Gambogenic acid-induced time- and dose-dependent growth inhibition and apoptosis involving Akt pathway inactivation in U251 glioblastoma cells.

Glioblastoma multiforme is the most common and aggressive type of primary brain tumor. Uncontrolled activation of the PI3K/Akt signaling pathway resulting from genetic alterations in phosphatase and tensin homolog deleted on chromosome 10 (PTEN) and epidermal growth factor receptor (EGFR) correlates with poor prognosis and resistance to chemotherapy and radiotherapy of glioblastomas. In this study, we found that gambogenic acid (GNA), a polyprenylated xanthone isolated from the traditional medicine gamboge, efficiently arrested the cell cycle at the G(0)/G(1) phase by specifically repressing the expression of cyclin D1 and cyclin E, suppressed cell proliferation, colony formation and cell migration, and induced caspase-dependent apoptosis in U251 glioblastoma cells in a time- and dose-dependent manner.

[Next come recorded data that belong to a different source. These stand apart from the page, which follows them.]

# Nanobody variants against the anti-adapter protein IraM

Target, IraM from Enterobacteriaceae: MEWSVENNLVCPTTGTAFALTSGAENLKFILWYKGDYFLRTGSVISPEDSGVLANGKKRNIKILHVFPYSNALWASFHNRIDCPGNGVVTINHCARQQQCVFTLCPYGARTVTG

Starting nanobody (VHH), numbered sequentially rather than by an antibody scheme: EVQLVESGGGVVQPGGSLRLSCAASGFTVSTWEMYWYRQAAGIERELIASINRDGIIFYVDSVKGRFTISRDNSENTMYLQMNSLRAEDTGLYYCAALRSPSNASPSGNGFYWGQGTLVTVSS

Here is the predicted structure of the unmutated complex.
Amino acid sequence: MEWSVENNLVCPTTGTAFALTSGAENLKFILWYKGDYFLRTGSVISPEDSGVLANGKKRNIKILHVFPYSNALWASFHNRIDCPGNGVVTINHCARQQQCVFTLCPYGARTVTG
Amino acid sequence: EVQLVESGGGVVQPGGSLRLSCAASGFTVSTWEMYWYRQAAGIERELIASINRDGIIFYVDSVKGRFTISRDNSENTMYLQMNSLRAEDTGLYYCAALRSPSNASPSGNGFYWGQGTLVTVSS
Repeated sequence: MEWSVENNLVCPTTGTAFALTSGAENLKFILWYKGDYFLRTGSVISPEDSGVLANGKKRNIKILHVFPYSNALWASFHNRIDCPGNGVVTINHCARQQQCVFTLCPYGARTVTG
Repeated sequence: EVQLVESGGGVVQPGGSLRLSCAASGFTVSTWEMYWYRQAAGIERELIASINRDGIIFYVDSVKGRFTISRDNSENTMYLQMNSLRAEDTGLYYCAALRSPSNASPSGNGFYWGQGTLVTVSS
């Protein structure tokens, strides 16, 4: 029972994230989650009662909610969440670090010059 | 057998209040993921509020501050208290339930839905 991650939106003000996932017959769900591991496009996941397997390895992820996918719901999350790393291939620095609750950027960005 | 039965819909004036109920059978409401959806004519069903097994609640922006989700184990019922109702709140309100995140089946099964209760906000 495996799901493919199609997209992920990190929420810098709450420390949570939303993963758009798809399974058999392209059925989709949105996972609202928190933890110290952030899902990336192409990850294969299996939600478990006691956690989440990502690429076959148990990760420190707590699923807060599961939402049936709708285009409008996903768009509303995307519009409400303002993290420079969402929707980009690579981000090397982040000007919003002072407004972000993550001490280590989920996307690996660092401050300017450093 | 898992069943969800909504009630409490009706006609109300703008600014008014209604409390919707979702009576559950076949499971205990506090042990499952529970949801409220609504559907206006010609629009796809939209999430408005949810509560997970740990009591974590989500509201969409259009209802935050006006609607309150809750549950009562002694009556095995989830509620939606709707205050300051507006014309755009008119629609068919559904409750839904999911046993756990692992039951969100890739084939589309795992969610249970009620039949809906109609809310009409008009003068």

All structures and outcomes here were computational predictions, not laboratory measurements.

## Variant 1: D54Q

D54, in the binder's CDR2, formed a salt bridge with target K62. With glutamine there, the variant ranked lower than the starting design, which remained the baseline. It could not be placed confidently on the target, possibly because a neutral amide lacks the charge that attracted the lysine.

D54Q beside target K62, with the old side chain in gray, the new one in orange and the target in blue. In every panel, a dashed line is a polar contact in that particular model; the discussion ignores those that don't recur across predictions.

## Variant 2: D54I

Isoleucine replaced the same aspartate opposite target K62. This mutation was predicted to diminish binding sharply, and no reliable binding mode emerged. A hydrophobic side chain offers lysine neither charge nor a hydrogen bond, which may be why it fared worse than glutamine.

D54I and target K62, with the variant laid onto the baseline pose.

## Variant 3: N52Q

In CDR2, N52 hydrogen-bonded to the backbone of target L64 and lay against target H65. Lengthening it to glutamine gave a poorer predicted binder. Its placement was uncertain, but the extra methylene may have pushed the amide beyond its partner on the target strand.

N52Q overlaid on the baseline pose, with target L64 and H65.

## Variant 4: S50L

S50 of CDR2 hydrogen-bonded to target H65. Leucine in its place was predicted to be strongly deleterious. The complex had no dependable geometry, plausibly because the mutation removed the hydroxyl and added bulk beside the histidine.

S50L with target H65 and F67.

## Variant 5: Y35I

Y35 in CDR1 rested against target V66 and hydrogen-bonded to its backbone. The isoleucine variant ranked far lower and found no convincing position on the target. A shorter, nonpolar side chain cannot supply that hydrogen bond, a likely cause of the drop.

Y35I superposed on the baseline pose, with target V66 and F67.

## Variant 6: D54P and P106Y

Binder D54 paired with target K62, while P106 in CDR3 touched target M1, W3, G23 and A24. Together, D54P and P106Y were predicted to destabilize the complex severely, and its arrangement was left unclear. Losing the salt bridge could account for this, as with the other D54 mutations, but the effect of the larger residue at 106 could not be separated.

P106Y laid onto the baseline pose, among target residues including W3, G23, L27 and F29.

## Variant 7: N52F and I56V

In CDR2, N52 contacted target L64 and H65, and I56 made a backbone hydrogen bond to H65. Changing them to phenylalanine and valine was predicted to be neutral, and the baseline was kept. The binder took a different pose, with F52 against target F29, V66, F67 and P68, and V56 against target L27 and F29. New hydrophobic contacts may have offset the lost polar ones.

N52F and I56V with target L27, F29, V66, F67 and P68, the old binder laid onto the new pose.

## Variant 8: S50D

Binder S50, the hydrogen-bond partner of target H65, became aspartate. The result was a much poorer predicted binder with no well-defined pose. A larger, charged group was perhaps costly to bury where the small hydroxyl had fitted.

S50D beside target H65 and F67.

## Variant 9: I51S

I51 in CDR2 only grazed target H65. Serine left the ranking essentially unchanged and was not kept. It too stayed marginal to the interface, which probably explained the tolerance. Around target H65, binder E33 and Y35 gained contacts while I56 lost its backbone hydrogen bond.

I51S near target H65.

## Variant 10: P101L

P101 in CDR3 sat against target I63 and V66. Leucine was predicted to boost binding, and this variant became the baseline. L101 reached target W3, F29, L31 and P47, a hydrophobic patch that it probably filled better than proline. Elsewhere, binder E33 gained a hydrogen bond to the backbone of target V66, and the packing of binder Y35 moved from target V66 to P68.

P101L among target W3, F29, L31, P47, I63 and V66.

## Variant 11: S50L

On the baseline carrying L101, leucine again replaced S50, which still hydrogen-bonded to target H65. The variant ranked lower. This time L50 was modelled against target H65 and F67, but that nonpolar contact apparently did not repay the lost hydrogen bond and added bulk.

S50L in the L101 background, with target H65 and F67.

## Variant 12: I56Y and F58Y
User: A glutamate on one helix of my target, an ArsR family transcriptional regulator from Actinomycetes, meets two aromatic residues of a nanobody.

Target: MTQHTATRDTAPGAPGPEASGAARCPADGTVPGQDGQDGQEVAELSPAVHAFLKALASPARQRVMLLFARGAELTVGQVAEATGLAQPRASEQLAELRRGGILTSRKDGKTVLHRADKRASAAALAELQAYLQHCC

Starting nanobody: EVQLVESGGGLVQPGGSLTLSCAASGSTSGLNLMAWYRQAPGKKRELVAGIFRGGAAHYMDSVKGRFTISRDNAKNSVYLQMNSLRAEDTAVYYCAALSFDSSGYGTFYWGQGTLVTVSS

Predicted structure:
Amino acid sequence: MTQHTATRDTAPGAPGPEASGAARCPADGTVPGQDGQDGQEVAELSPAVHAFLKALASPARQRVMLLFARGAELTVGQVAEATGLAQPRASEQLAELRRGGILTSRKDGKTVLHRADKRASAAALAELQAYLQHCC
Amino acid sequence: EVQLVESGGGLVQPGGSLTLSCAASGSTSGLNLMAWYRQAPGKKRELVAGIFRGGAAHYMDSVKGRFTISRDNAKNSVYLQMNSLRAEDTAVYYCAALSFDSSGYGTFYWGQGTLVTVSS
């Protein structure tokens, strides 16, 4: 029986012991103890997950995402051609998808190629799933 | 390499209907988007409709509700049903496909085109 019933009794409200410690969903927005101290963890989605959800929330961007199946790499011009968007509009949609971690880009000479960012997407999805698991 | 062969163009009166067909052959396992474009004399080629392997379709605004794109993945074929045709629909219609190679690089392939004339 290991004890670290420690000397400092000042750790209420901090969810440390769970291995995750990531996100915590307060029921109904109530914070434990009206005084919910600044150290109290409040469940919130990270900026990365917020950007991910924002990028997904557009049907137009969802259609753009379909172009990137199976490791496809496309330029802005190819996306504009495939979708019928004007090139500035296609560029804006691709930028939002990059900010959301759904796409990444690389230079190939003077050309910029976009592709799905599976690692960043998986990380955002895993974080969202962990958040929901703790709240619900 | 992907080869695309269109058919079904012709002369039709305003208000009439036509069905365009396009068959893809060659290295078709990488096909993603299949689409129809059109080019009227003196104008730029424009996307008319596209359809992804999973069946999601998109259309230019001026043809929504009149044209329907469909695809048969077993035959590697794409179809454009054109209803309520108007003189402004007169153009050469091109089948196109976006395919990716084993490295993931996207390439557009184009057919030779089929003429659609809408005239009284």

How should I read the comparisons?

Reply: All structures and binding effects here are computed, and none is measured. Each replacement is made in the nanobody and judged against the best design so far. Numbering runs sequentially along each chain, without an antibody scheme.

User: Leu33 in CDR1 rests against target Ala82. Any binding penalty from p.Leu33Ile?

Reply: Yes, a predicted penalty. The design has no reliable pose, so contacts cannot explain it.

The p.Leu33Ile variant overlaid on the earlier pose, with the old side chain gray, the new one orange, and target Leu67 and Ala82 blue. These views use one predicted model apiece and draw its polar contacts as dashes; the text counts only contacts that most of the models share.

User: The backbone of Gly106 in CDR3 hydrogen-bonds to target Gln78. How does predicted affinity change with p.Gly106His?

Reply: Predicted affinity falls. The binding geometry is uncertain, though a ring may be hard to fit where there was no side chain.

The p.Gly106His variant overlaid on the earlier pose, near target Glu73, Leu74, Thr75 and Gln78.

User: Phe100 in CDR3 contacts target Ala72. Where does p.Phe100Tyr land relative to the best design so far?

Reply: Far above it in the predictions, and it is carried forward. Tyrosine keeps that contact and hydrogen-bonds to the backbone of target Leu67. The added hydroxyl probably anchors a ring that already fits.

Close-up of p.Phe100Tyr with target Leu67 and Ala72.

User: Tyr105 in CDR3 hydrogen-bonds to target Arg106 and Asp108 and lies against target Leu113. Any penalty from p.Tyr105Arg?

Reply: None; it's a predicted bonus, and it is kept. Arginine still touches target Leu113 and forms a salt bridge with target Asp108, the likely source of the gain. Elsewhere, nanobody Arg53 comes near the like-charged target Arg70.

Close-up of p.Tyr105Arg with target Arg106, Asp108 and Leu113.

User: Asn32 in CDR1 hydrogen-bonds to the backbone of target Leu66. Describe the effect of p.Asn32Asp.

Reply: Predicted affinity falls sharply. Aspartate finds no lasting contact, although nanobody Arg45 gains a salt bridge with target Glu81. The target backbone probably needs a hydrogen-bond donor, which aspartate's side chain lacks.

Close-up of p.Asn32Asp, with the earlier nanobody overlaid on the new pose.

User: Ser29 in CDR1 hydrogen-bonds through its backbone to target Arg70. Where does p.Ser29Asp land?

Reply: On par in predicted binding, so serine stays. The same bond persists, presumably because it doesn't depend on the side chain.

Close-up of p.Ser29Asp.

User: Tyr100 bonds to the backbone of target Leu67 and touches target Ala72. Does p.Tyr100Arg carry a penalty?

The pro-apoptotic effect of GNA on U251 cells was shown to be mediated through inactivation of the Akt pathway, because GNA efficiently suppressed the expression level of EGFR and reduced the phosphorylation of Akt (T308) and GSK3β (S9). Furthermore, the combined treatment with LY294002, a specific inhibitor of the PI3K/Akt kinase pathway, and GNA showed a synergistic or additive effect on the growth of U251 cells. Our results showed that GNA is a promising therapeutic agent for glioblastomas.